## EXERCISE
Your job is to report every line of the entries that has "calculation".

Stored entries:
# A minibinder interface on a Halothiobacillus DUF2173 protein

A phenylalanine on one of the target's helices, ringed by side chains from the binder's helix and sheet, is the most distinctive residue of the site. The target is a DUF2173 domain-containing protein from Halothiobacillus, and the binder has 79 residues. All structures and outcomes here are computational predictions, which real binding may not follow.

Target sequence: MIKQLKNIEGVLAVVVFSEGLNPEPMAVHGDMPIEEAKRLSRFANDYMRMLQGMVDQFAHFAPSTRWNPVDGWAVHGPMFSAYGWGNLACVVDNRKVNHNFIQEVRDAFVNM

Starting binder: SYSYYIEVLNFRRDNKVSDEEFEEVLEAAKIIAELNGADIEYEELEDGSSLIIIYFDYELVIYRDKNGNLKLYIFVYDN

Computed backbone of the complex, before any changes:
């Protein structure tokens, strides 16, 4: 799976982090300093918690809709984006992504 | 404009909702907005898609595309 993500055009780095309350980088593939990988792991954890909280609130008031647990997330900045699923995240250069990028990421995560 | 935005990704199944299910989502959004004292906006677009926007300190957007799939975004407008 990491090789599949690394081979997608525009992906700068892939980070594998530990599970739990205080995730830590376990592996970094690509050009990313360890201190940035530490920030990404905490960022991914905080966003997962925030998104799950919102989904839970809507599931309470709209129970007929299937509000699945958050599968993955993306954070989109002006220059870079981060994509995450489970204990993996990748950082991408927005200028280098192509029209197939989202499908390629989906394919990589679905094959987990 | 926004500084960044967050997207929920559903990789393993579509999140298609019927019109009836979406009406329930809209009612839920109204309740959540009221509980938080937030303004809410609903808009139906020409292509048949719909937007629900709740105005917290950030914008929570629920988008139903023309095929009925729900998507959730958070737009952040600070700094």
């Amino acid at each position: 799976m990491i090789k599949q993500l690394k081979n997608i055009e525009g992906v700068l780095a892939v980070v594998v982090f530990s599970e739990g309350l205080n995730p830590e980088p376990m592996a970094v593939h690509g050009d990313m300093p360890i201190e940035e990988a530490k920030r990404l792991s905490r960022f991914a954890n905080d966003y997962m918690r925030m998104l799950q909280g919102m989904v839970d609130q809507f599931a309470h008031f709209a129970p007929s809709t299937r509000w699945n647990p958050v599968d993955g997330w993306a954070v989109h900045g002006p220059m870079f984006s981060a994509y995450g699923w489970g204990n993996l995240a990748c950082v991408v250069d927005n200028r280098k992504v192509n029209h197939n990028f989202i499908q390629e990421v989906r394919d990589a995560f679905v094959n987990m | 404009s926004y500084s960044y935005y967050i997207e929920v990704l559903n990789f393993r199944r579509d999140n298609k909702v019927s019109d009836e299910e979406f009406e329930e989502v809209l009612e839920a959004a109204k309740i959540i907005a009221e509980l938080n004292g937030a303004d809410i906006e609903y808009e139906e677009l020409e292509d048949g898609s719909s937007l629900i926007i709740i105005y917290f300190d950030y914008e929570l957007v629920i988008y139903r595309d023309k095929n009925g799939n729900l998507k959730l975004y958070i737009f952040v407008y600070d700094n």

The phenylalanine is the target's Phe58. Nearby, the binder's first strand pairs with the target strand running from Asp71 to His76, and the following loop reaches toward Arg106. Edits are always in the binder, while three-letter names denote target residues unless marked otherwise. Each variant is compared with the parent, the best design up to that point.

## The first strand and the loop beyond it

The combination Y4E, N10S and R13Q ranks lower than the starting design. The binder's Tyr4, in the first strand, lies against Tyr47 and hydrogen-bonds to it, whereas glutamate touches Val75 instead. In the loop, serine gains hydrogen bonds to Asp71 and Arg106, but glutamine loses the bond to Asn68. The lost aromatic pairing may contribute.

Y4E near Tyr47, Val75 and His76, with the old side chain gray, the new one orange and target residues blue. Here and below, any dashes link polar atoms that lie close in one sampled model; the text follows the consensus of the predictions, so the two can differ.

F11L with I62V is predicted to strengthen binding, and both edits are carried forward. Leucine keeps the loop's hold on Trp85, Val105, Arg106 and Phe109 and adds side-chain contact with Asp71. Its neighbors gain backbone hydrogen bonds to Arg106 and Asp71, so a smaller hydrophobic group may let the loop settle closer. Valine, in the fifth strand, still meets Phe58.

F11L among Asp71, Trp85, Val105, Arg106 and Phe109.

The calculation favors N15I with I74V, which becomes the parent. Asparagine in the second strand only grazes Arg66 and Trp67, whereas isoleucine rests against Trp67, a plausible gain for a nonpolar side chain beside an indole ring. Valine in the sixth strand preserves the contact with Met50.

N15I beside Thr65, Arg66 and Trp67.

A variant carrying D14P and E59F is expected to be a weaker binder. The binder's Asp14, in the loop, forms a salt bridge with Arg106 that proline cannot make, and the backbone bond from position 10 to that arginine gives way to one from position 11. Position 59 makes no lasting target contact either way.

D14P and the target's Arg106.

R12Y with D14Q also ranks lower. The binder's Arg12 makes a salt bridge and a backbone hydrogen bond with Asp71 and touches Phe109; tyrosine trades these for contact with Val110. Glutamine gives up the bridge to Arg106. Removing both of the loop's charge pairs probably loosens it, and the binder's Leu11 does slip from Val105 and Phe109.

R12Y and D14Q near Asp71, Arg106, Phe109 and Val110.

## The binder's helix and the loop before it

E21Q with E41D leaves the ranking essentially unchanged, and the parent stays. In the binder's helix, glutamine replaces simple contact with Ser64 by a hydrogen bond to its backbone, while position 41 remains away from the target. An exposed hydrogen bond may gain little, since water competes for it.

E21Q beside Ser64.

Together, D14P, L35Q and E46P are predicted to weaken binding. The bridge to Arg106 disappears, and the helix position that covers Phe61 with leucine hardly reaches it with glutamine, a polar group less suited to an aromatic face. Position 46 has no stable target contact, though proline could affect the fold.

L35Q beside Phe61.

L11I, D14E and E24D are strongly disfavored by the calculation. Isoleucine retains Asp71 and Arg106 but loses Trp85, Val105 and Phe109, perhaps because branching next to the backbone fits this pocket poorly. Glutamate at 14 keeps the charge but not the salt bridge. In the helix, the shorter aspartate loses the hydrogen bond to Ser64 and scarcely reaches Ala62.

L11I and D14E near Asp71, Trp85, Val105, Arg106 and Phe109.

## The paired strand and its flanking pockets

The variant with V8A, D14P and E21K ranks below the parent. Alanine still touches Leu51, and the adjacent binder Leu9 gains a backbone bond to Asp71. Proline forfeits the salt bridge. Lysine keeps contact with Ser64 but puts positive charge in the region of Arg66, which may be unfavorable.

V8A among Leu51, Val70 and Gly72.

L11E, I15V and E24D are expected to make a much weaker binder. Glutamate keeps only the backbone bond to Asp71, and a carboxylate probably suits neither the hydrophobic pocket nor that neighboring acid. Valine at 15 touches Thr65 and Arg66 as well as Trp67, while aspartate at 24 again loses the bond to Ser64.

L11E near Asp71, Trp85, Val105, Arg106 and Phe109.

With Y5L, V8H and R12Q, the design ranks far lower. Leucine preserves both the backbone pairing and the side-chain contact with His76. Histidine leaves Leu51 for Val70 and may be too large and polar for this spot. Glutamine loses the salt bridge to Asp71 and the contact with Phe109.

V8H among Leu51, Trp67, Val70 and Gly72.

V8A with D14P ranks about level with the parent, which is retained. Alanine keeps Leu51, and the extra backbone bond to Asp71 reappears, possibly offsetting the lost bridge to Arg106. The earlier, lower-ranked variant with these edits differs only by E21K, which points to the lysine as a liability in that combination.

## FINISHED TASK
The calculation favors N15I with I74V, which becomes the parent. Asparagine in the second strand only grazes Arg66 and Trp67, whereas isoleucine rests against Trp67, a plausible gain for a nonpolar side chain beside an indole ring. Valine in the sixth strand preserves the contact with Met50.
L11I, D14E and E24D are strongly disfavored by the calculation. Isoleucine retains Asp71 and Arg106 but loses Trp85, Val105 and Phe109, perhaps because branching next to the backbone fits this pocket poorly. Glutamate at 14 keeps the charge but not the salt bridge. In the helix, the shorter aspartate loses the hydrogen bond to Ser64 and scarcely reaches Ala62.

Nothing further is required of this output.